STUDY MATERIAL |
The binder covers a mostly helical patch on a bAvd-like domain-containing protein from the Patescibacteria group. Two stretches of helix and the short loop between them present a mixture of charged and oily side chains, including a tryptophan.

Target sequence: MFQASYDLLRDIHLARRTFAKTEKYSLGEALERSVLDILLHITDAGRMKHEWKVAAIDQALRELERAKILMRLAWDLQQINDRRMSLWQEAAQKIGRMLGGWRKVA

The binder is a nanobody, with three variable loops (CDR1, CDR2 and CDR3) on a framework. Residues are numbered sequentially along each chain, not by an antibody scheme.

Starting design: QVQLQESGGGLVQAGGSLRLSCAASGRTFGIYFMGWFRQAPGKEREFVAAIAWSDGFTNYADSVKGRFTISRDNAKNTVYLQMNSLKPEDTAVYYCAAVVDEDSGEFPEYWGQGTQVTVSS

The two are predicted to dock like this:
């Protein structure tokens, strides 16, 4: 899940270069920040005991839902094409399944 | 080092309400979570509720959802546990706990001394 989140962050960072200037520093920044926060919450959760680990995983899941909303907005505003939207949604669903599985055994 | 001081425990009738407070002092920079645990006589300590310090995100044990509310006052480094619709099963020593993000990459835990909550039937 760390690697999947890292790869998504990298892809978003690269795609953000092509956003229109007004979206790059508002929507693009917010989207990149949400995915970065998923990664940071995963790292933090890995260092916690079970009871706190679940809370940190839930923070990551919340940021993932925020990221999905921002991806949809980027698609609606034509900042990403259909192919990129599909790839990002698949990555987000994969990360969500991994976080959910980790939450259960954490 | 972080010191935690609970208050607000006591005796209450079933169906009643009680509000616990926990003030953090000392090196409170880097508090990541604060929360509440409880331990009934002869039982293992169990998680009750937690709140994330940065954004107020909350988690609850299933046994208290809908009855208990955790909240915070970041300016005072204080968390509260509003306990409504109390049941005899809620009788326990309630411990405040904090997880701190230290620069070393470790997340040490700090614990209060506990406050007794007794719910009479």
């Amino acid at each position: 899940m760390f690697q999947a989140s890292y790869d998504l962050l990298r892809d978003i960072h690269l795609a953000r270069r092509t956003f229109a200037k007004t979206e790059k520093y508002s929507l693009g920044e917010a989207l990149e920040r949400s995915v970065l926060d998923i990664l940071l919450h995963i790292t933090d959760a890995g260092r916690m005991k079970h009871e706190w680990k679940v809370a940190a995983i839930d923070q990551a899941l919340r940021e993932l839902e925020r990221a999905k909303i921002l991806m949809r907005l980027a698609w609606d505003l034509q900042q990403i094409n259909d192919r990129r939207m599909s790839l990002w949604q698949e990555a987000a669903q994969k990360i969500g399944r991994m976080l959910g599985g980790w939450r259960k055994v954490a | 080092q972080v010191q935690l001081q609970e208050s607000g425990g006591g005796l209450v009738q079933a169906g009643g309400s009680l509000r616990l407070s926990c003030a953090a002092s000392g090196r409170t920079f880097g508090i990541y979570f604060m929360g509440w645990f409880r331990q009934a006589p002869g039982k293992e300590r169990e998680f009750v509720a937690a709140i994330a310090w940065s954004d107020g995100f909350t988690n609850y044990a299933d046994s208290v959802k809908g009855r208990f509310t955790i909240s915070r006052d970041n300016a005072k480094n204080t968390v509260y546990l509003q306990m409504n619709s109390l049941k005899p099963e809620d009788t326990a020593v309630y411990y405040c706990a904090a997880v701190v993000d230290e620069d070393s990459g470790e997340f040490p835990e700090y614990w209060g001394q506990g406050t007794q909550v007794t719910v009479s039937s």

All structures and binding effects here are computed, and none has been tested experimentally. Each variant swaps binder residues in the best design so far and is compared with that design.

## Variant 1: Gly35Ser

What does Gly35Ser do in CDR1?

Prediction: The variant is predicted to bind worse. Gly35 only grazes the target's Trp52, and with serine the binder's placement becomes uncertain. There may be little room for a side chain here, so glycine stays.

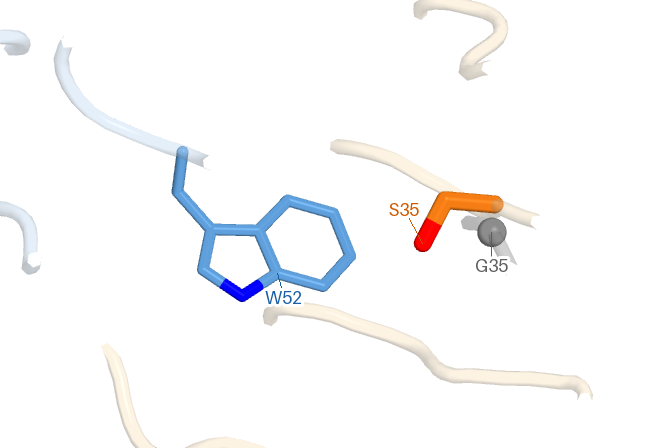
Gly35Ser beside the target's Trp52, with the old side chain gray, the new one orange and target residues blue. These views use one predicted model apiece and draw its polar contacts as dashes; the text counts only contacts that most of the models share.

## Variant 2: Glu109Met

WHAT THIS TASK INVOLVES |
What is needed is every record above, returned exactly, with the pictures omitted.

ANSWER FOR THE TASK |
The binder covers a mostly helical patch on a bAvd-like domain-containing protein from the Patescibacteria group. Two stretches of helix and the short loop between them present a mixture of charged and oily side chains, including a tryptophan.

Target sequence: MFQASYDLLRDIHLARRTFAKTEKYSLGEALERSVLDILLHITDAGRMKHEWKVAAIDQALRELERAKILMRLAWDLQQINDRRMSLWQEAAQKIGRMLGGWRKVA

The binder is a nanobody, with three variable loops (CDR1, CDR2 and CDR3) on a framework. Residues are numbered sequentially along each chain, not by an antibody scheme.

Starting design: QVQLQESGGGLVQAGGSLRLSCAASGRTFGIYFMGWFRQAPGKEREFVAAIAWSDGFTNYADSVKGRFTISRDNAKNTVYLQMNSLKPEDTAVYYCAAVVDEDSGEFPEYWGQGTQVTVSS

The two are predicted to dock like this:
């Protein structure tokens, strides 16, 4: 899940270069920040005991839902094409399944 | 080092309400979570509720959802546990706990001394 989140962050960072200037520093920044926060919450959760680990995983899941909303907005505003939207949604669903599985055994 | 001081425990009738407070002092920079645990006589300590310090995100044990509310006052480094619709099963020593993000990459835990909550039937 760390690697999947890292790869998504990298892809978003690269795609953000092509956003229109007004979206790059508002929507693009917010989207990149949400995915970065998923990664940071995963790292933090890995260092916690079970009871706190679940809370940190839930923070990551919340940021993932925020990221999905921002991806949809980027698609609606034509900042990403259909192919990129599909790839990002698949990555987000994969990360969500991994976080959910980790939450259960954490 | 972080010191935690609970208050607000006591005796209450079933169906009643009680509000616990926990003030953090000392090196409170880097508090990541604060929360509440409880331990009934002869039982293992169990998680009750937690709140994330940065954004107020909350988690609850299933046994208290809908009855208990955790909240915070970041300016005072204080968390509260509003306990409504109390049941005899809620009788326990309630411990405040904090997880701190230290620069070393470790997340040490700090614990209060506990406050007794007794719910009479």
């Amino acid at each position: 899940m760390f690697q999947a989140s890292y790869d998504l962050l990298r892809d978003i960072h690269l795609a953000r270069r092509t956003f229109a200037k007004t979206e790059k520093y508002s929507l693009g920044e917010a989207l990149e920040r949400s995915v970065l926060d998923i990664l940071l919450h995963i790292t933090d959760a890995g260092r916690m005991k079970h009871e706190w680990k679940v809370a940190a995983i839930d923070q990551a899941l919340r940021e993932l839902e925020r990221a999905k909303i921002l991806m949809r907005l980027a698609w609606d505003l034509q900042q990403i094409n259909d192919r990129r939207m599909s790839l990002w949604q698949e990555a987000a669903q994969k990360i969500g399944r991994m976080l959910g599985g980790w939450r259960k055994v954490a | 080092q972080v010191q935690l001081q609970e208050s607000g425990g006591g005796l209450v009738q079933a169906g009643g309400s009680l509000r616990l407070s926990c003030a953090a002092s000392g090196r409170t920079f880097g508090i990541y979570f604060m929360g509440w645990f409880r331990q009934a006589p002869g039982k293992e300590r169990e998680f009750v509720a937690a709140i994330a310090w940065s954004d107020g995100f909350t988690n609850y044990a299933d046994s208290v959802k809908g009855r208990f509310t955790i909240s915070r006052d970041n300016a005072k480094n204080t968390v509260y546990l509003q306990m409504n619709s109390l049941k005899p099963e809620d009788t326990a020593v309630y411990y405040c706990a904090a997880v701190v993000d230290e620069d070393s990459g470790e997340f040490p835990e700090y614990w209060g001394q506990g406050t007794q909550v007794t719910v009479s039937s």

All structures and binding effects here are computed, and none has been tested experimentally. Each variant swaps binder residues in the best design so far and is compared with that design.

## Variant 1: Gly35Ser

What does Gly35Ser do in CDR1?

Prediction: The variant is predicted to bind worse. Gly35 only grazes the target's Trp52, and with serine the binder's placement becomes uncertain. There may be little room for a side chain here, so glycine stays.

Gly35Ser beside the target's Trp52, with the old side chain gray, the new one orange and target residues blue. These views use one predicted model apiece and draw its polar contacts as dashes; the text counts only contacts that most of the models share.

## Variant 2: Glu109Met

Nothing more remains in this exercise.